**Your objective**
Gather each line in the entries that includes the string "against".

**Dataset items**
_ _ _ _ _
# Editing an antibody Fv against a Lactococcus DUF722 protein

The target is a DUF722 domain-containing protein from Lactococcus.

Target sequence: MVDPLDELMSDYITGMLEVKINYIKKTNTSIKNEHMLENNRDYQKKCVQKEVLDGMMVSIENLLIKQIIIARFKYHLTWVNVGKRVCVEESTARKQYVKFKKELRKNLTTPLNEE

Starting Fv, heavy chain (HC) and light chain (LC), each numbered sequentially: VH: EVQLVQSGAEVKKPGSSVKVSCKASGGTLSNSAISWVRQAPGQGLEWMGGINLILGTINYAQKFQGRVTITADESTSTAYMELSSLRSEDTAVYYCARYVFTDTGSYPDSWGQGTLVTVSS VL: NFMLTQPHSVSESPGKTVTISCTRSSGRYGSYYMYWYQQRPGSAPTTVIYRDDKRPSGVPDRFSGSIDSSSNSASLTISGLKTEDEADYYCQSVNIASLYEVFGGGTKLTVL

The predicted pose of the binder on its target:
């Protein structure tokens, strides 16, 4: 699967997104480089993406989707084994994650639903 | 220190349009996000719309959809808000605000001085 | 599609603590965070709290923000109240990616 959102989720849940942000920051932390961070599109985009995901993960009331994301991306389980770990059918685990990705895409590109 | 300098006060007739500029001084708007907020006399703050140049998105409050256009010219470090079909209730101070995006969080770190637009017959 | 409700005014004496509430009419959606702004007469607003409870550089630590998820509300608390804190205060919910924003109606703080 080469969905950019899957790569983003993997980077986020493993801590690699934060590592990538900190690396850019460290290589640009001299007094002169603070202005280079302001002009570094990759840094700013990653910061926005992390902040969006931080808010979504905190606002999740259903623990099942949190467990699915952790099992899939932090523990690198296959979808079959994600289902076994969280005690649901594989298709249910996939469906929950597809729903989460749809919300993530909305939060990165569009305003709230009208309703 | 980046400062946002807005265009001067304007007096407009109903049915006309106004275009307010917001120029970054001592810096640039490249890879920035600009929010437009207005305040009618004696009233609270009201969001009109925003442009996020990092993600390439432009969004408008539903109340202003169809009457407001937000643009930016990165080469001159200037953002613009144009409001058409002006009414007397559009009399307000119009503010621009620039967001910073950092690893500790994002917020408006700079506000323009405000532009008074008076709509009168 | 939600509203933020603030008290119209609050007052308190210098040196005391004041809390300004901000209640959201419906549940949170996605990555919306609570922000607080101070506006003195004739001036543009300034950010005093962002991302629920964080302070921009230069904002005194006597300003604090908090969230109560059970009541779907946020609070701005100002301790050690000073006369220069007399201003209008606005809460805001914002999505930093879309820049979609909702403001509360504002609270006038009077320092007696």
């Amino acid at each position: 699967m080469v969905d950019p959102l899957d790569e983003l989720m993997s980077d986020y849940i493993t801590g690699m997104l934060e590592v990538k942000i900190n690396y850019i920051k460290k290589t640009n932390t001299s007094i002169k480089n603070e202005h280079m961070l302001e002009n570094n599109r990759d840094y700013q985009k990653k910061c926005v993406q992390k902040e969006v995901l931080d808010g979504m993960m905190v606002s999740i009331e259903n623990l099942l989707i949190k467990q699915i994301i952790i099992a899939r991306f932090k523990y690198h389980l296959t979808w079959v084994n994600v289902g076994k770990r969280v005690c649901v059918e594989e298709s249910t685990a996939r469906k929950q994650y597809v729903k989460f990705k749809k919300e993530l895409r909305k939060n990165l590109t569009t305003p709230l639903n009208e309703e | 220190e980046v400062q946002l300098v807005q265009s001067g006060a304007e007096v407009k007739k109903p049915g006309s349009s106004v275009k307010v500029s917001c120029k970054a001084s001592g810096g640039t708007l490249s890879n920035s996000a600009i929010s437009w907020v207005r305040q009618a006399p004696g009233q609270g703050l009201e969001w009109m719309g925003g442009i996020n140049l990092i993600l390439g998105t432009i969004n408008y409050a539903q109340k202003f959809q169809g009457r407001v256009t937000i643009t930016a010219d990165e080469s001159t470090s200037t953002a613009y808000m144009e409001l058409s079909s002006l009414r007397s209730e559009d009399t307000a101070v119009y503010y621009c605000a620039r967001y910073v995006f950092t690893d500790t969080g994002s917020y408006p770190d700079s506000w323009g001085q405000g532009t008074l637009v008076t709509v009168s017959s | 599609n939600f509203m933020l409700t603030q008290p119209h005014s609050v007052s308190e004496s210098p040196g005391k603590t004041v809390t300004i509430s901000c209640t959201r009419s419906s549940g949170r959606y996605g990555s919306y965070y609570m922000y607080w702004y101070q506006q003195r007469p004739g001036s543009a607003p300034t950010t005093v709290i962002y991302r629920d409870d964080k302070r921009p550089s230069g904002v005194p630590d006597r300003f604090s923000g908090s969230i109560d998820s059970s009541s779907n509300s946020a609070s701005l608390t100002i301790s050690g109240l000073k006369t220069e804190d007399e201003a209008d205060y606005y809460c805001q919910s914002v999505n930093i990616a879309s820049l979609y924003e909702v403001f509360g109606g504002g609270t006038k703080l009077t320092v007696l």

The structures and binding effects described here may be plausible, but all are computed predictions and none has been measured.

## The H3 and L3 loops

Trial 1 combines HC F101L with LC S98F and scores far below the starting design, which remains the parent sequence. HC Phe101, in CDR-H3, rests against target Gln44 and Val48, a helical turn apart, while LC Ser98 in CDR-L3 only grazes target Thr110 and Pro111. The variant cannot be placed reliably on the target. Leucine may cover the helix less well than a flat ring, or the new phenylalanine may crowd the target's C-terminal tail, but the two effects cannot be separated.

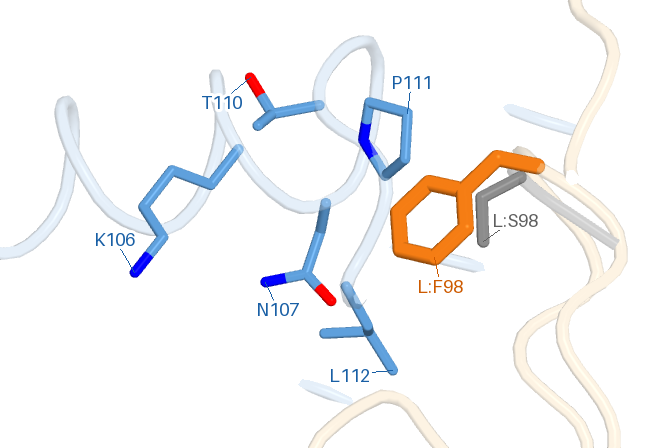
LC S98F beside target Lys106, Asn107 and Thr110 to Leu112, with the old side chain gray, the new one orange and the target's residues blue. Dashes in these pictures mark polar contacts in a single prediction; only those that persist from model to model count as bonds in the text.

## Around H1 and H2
_ _ _ _ _
**Completed exercise**
# Editing an antibody Fv against a Lactococcus DUF722 protein
Trial 1 combines HC F101L with LC S98F and scores far below the starting design, which remains the parent sequence. HC Phe101, in CDR-H3, rests against target Gln44 and Val48, a helical turn apart, while LC Ser98 in CDR-L3 only grazes target Thr110 and Pro111. The variant cannot be placed reliably on the target. Leucine may cover the helix less well than a flat ring, or the new phenylalanine may crowd the target's C-terminal tail, but the two effects cannot be separated.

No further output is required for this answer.